Pengertian ISP (Internet Service Provider) dan Fungsi ISP

ISP kependekan dari Internet Service Provider, pengertian ISP yang artinya adalah sebuah perusahaan di bidang pelayanan masyarakat dalam penggunaan jaringan internet. Untuk terhubung ke dalam jaringan internet, anda dapat menghubungi ISP via komputer dan modem (modulator de modulator). Nantinya, ISP akan mengurus terkait rincian biaya yang dibutuhkan untuk terhubung ke jaringan internet. Biaya tersebut sudah termasuk ke dalam biaya koneksi.

Pada mulanya, ISP berbentuk jaringan seperti telepon. Hal itu dikarenakan awalnya koneksi ISP dijual lewat jaringan telepon. Akan tetapi, seiring berkembangnya zaman, penggunaan ISP tidak hanya dengan jaringan telepon melainkan juga menggunakan fiber optic dan wireless.

Fungsi ISP

Fungsi dari teknologi Internet Service Provider adalah sebagai berikut.

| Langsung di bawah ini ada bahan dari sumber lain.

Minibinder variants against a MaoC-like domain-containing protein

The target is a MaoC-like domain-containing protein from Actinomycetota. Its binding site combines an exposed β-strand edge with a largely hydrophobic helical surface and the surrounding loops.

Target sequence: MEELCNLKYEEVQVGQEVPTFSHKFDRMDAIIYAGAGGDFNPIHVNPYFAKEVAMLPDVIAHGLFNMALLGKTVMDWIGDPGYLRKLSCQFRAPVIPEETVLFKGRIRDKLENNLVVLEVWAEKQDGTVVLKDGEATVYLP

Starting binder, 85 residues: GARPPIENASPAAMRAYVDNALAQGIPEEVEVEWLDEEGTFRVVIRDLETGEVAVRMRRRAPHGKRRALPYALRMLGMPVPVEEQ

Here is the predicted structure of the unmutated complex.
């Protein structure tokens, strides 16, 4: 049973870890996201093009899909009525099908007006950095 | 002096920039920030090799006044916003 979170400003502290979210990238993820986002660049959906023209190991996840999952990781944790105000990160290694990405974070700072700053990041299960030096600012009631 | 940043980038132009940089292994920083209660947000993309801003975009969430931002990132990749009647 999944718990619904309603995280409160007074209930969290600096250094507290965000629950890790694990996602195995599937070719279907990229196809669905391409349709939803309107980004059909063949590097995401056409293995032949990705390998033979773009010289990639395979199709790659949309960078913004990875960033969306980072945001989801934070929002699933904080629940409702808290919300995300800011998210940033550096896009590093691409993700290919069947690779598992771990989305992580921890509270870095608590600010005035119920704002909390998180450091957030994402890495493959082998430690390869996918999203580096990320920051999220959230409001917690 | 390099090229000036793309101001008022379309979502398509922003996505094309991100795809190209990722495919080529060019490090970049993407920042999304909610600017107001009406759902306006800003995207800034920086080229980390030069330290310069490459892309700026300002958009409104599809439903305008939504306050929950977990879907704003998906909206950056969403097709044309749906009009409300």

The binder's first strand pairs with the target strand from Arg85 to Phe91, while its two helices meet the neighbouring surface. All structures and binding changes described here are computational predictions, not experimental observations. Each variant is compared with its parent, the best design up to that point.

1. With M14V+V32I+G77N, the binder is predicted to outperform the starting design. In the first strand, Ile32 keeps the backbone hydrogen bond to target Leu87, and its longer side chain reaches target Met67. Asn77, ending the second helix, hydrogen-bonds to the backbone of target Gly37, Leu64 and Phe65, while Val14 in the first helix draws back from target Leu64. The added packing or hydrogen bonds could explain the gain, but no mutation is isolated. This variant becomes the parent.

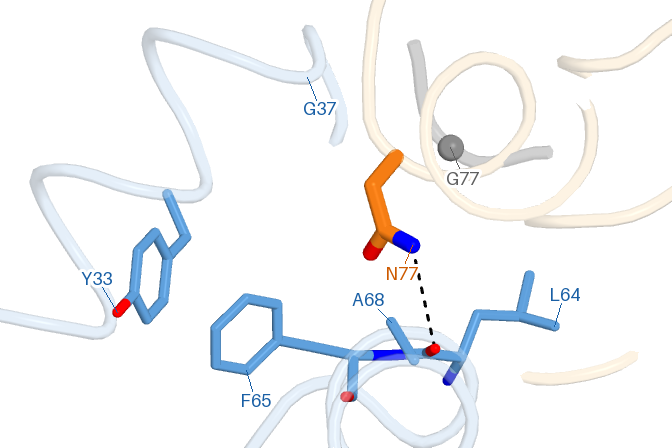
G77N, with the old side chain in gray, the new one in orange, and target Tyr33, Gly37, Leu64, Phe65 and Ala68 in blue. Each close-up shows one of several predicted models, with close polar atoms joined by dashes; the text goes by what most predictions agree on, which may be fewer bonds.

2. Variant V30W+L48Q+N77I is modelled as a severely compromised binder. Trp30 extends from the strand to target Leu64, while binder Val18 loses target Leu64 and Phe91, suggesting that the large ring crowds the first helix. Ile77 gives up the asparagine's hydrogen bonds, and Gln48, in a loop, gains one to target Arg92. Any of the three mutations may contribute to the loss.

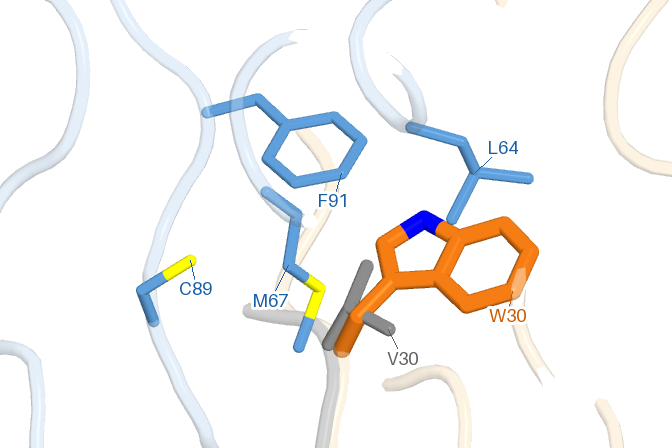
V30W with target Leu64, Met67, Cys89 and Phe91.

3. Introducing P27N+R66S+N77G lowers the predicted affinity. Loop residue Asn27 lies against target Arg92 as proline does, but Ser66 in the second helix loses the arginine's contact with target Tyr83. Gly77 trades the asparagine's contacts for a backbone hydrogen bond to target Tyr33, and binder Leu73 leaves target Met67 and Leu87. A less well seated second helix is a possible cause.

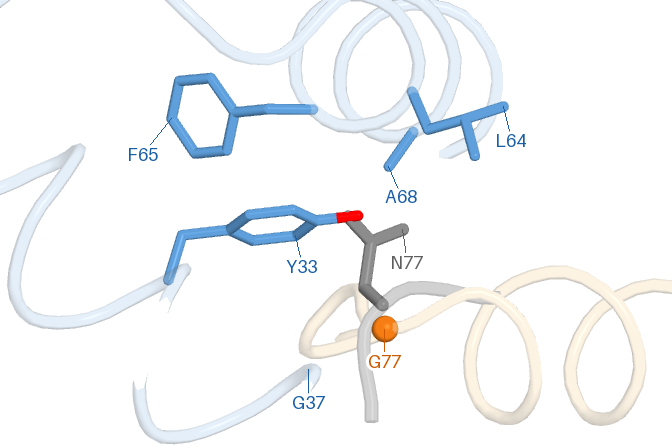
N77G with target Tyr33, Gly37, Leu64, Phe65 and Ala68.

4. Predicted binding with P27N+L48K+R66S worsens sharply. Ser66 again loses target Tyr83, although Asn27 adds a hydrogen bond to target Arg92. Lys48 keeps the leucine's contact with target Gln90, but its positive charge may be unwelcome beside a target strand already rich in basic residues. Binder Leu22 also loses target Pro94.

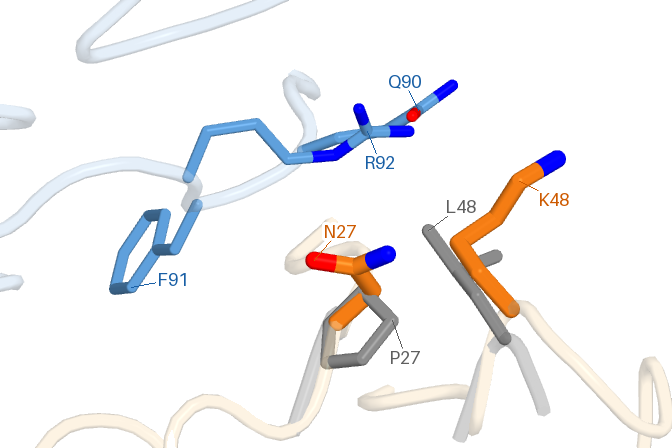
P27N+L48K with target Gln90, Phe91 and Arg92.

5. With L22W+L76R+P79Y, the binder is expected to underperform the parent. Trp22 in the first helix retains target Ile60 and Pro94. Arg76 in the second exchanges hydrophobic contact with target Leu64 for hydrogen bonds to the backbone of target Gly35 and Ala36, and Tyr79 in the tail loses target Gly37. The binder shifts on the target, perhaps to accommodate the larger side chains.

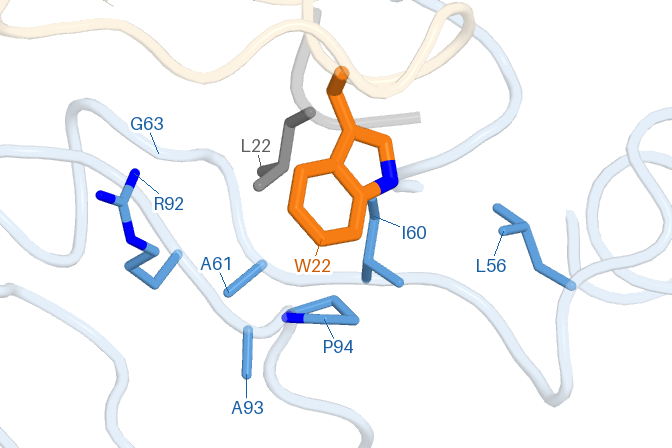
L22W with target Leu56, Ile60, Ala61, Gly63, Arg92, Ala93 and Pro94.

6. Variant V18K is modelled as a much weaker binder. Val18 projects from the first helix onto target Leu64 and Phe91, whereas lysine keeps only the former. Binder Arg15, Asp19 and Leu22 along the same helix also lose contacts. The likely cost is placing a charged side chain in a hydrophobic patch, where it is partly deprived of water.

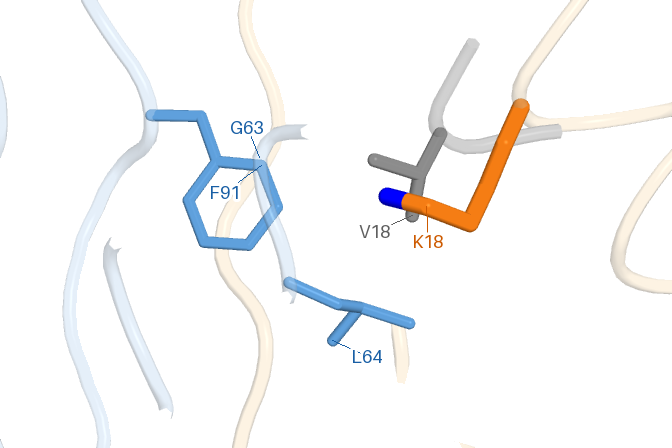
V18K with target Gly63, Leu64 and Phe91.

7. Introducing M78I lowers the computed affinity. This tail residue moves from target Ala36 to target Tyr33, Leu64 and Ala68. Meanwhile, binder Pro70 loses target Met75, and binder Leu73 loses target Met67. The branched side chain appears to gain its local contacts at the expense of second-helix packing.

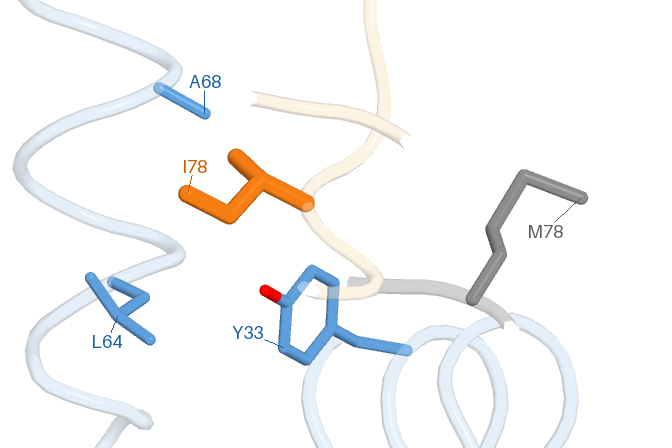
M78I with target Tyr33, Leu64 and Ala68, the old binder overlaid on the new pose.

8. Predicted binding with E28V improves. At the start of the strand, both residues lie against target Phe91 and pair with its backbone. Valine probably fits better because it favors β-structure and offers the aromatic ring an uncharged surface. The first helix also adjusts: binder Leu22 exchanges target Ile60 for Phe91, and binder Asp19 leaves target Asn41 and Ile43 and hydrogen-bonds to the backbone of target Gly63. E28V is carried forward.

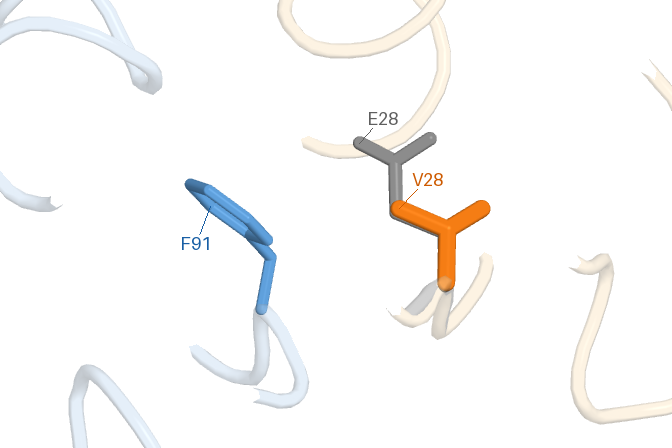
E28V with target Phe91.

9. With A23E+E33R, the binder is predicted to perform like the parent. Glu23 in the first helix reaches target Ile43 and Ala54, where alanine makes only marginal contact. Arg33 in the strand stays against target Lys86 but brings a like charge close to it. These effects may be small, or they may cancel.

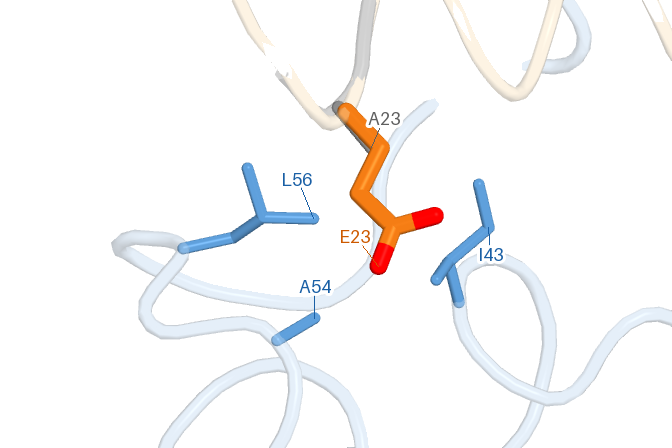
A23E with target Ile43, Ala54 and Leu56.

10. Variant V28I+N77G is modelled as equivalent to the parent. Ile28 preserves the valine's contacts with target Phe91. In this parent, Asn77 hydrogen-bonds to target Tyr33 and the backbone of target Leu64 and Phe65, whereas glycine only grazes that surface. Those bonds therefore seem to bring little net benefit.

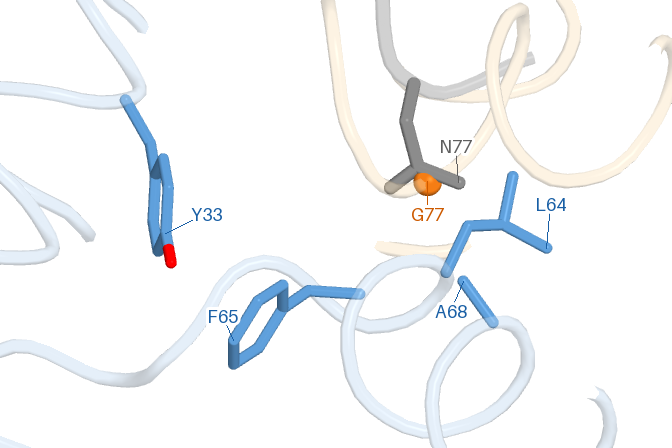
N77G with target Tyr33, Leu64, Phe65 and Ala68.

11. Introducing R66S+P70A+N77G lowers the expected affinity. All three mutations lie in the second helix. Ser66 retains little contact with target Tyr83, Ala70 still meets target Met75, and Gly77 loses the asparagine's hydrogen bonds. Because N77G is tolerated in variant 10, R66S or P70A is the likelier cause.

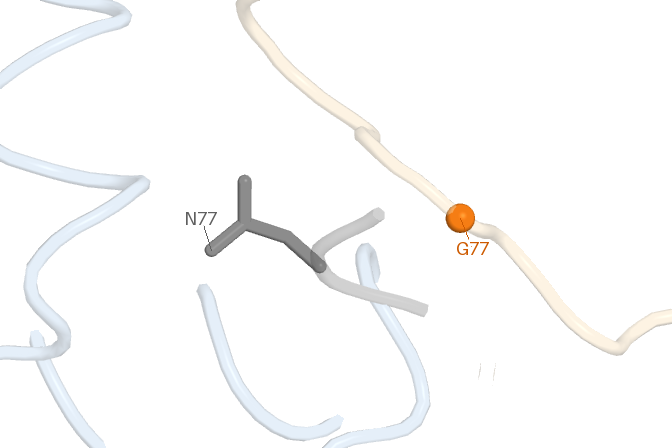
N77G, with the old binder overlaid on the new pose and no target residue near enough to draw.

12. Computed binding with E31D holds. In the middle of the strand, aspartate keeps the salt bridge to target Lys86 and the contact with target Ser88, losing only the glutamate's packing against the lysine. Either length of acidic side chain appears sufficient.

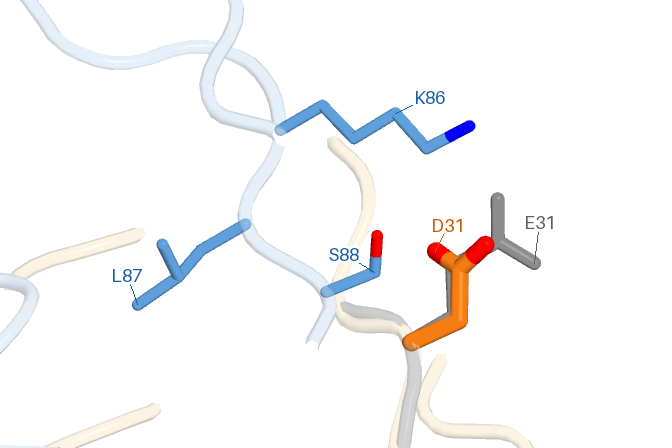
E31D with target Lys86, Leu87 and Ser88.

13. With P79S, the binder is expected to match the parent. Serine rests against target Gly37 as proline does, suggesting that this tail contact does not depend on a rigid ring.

  1. Melayani masyarakat supaya bisa terhubung dengan jaringan internet.
  2. Menjadi narahubung dalam penyediaan jaringan internet.
  3. Menjadi penghubung antara pelanggan komputer dengan gateway internet yang paling dekat.
  4. Penyedia modem sebagai alat sambung dial-up.
  5. Penghubung layanan world wide web.
  6. Memastikan pelanggan dalam penggunaan e-mail.
  7. Memastikan pelanggan menggunakan percakapan suara via internet.
  8. Memastikan penerapan anti virus pada pelanggan.

Cara Memilih ISP

Sebelum menggunakan teknologi Internet Service Provider, sebaiknya perhatikan terlebih dahulu beberapa hal berikut ini.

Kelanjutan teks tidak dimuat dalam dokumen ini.